Continúa Ricoeur: «este desliz se produce históricamente cuando un poder sociológico inclina y logra reagrupar más o menos completamente todos los órdenes de la verdad y plegar a los hombres a la violencia de la unidad». Y es que lo totalitario tiende a ejercer violencia en todos los órdenes (físico, social, público, político, religioso…) para que se converja hacia ‘su’ verdad; el totalitario es incapaz de asumir humildemente la postura de que, quizás, sólo quizás, no posea la verdad, y que, como mucho, se ha de esforzar por alcanzarla, junto con todos los demás. El que no escucha a los demás, es como si se creyera en posesión de la verdad, no le hace falta escuchar más opiniones; y —se pregunta Stuart Mill—: ¿quién es capaz de saberse en posesión de la verdad?

Quizá el problema más grave no esté en los que se sitúan al otro lado, los que se oponen a la opinión totalitaria, aunque sea del totalitarismo de lo políticamente correcto, de la sanción social implícita, sino de los que se sitúan al mismo lado, no tanto por convicción como por complacencia, o por interés, o por comodidad, o por inconsciencia.

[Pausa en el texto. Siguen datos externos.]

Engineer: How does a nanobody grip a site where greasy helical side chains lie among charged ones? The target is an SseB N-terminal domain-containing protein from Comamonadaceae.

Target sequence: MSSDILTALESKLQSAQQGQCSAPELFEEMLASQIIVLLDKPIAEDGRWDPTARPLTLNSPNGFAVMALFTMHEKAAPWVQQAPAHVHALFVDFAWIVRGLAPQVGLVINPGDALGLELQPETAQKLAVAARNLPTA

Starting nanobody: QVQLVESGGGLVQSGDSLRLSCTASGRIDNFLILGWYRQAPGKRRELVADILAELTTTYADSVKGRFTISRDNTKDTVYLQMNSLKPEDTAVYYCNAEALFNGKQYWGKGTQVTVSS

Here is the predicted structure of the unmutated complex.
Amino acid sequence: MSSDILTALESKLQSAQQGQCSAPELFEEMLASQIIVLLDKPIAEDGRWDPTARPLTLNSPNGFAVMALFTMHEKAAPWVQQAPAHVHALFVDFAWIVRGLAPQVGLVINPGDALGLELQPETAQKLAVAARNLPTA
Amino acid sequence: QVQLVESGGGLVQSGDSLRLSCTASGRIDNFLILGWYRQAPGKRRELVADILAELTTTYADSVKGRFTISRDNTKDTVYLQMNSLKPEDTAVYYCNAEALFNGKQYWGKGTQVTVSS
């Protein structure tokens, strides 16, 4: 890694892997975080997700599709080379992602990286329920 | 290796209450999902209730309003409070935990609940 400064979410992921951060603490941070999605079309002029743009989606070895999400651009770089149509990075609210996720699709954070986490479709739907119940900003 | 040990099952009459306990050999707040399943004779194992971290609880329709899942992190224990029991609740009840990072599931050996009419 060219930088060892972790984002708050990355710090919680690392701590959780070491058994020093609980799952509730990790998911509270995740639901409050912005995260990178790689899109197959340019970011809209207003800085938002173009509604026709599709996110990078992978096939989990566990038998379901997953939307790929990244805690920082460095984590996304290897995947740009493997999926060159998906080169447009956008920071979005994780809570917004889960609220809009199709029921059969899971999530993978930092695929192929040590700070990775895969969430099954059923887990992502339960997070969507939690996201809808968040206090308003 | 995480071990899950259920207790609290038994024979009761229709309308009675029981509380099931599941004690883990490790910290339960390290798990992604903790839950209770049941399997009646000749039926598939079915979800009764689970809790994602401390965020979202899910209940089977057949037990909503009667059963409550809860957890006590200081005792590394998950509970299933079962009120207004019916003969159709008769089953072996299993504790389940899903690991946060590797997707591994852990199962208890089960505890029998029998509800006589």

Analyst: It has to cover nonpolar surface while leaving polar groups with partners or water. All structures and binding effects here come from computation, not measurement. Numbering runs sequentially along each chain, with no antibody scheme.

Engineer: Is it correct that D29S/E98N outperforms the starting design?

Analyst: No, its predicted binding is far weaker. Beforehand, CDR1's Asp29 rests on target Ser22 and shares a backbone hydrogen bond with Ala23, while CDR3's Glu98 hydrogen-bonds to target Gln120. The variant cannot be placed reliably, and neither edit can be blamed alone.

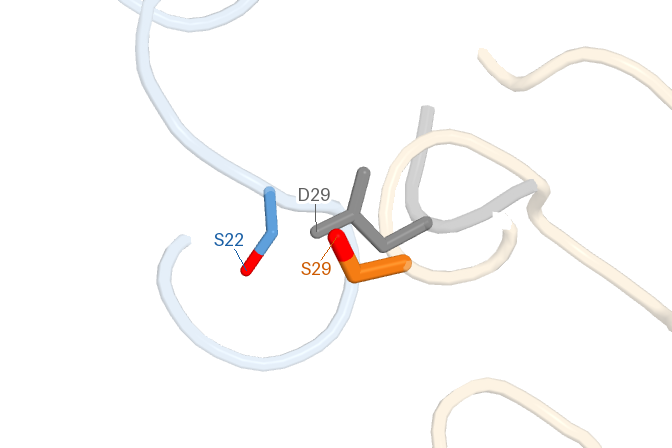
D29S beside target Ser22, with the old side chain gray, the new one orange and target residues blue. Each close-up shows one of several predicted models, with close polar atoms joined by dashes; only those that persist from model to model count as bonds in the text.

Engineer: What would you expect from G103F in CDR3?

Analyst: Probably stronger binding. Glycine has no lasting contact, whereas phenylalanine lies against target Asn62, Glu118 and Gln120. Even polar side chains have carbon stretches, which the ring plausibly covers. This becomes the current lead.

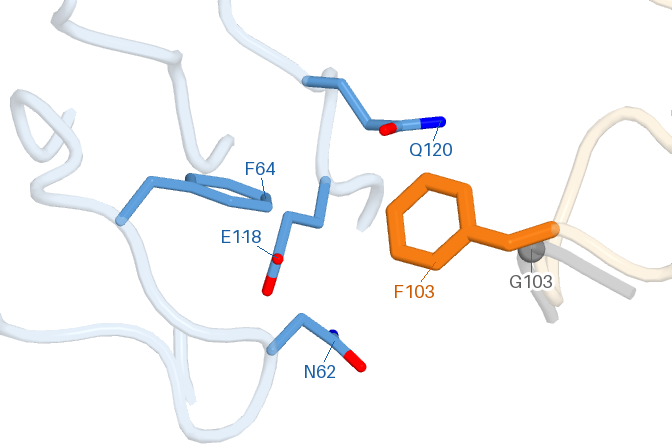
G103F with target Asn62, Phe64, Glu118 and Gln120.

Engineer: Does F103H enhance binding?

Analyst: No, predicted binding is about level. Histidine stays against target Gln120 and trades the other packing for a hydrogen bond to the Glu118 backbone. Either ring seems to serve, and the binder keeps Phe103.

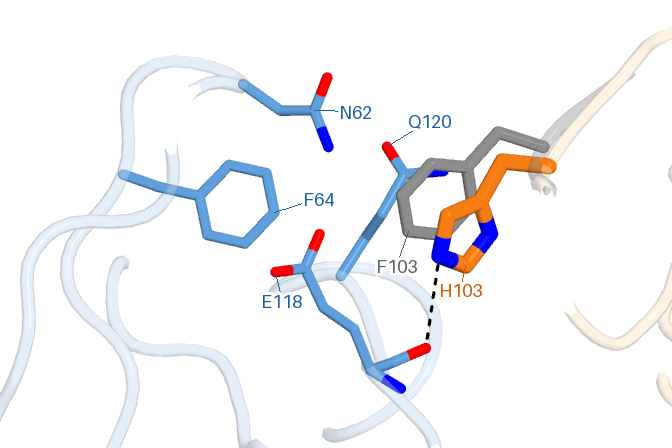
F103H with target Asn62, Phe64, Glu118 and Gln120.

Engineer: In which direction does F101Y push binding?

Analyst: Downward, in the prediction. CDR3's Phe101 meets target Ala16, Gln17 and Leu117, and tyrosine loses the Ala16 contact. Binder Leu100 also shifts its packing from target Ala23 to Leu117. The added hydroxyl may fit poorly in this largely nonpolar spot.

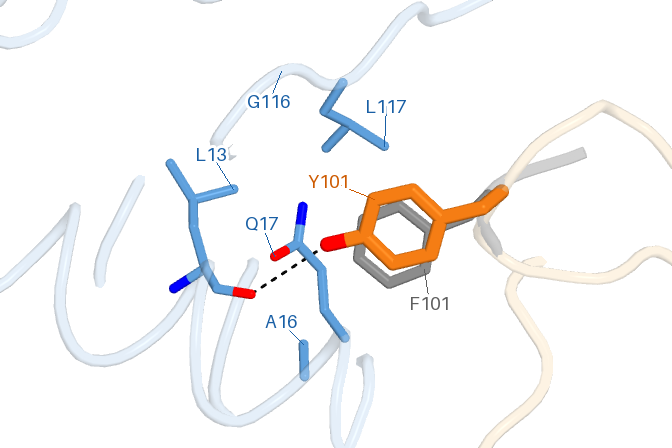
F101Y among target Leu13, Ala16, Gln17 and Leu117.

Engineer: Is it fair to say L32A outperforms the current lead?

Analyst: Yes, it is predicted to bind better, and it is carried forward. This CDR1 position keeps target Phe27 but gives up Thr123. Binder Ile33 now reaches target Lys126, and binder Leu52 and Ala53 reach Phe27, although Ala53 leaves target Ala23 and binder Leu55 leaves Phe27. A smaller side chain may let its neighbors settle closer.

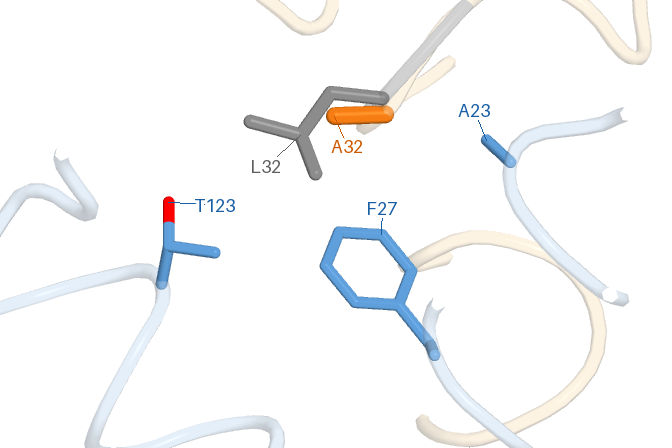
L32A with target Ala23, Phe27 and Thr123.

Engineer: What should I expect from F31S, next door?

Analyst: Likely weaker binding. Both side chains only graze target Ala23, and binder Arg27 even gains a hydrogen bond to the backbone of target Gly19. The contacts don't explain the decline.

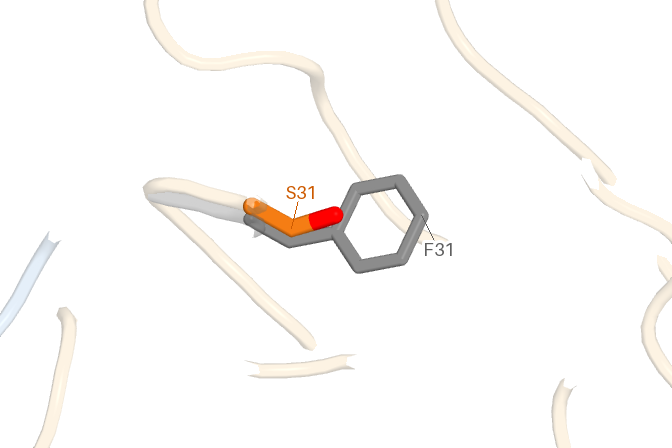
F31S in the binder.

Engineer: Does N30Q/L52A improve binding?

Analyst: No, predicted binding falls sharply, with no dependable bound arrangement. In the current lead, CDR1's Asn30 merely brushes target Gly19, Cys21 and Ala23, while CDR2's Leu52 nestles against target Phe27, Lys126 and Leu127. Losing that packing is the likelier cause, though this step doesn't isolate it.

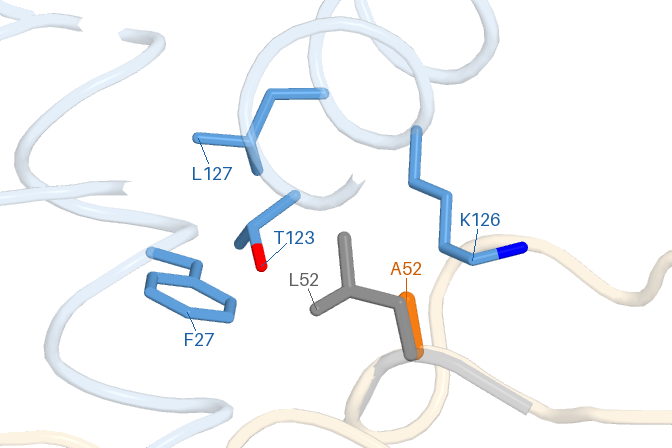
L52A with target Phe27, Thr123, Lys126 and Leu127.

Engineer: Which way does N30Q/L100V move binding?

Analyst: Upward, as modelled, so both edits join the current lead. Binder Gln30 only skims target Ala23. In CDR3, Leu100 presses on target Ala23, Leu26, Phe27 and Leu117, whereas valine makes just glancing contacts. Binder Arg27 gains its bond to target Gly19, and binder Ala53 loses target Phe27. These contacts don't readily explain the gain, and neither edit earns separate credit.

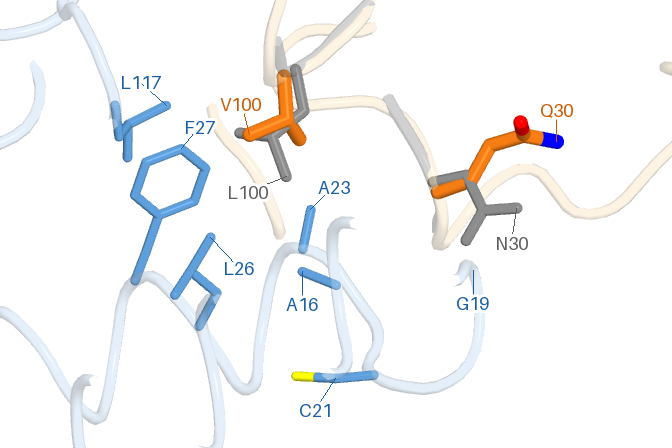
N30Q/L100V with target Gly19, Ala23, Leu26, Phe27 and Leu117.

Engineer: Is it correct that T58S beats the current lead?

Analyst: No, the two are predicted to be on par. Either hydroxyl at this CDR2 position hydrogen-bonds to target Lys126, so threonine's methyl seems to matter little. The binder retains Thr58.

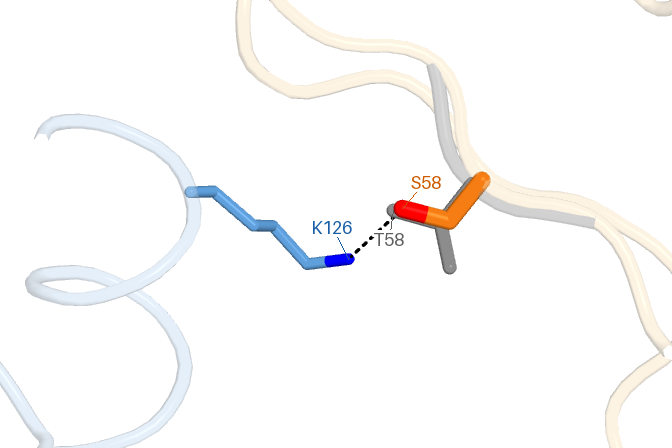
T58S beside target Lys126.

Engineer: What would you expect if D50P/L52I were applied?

Se creen poseedores de una verdad que a la postre resulta ser una verdad de papel, dejándose arrastrar por un orden momentáneo que, una vez pase su fase de esplendor, sucumbirá bajo el peso de la historia. No puedo sino recordar aquí la gran historia que nos narró Stefan Zweig, Castellio contra Calvino, en la que contrapone la libertad de los que no se dejan seducir por la comodidad de acogerse a la verdad del poder (ejemplarizado en la figura de Castellio), y la esclavitud del que renuncia a su propia libertad por complacer al totalitario: «Por complacerle, sólo para dejarse guiar sin oponer resistencia, renuncian a aquello que hasta ayer constituía su mayor alegría: su libertad. La vieja ruere in servitium de Tácito se cumple una y otra vez, cuando, en un fogoso rapto de solidaridad, los pueblos se precipitan voluntariamente en la esclavitud y ensalzan el látigo con el que se les azota».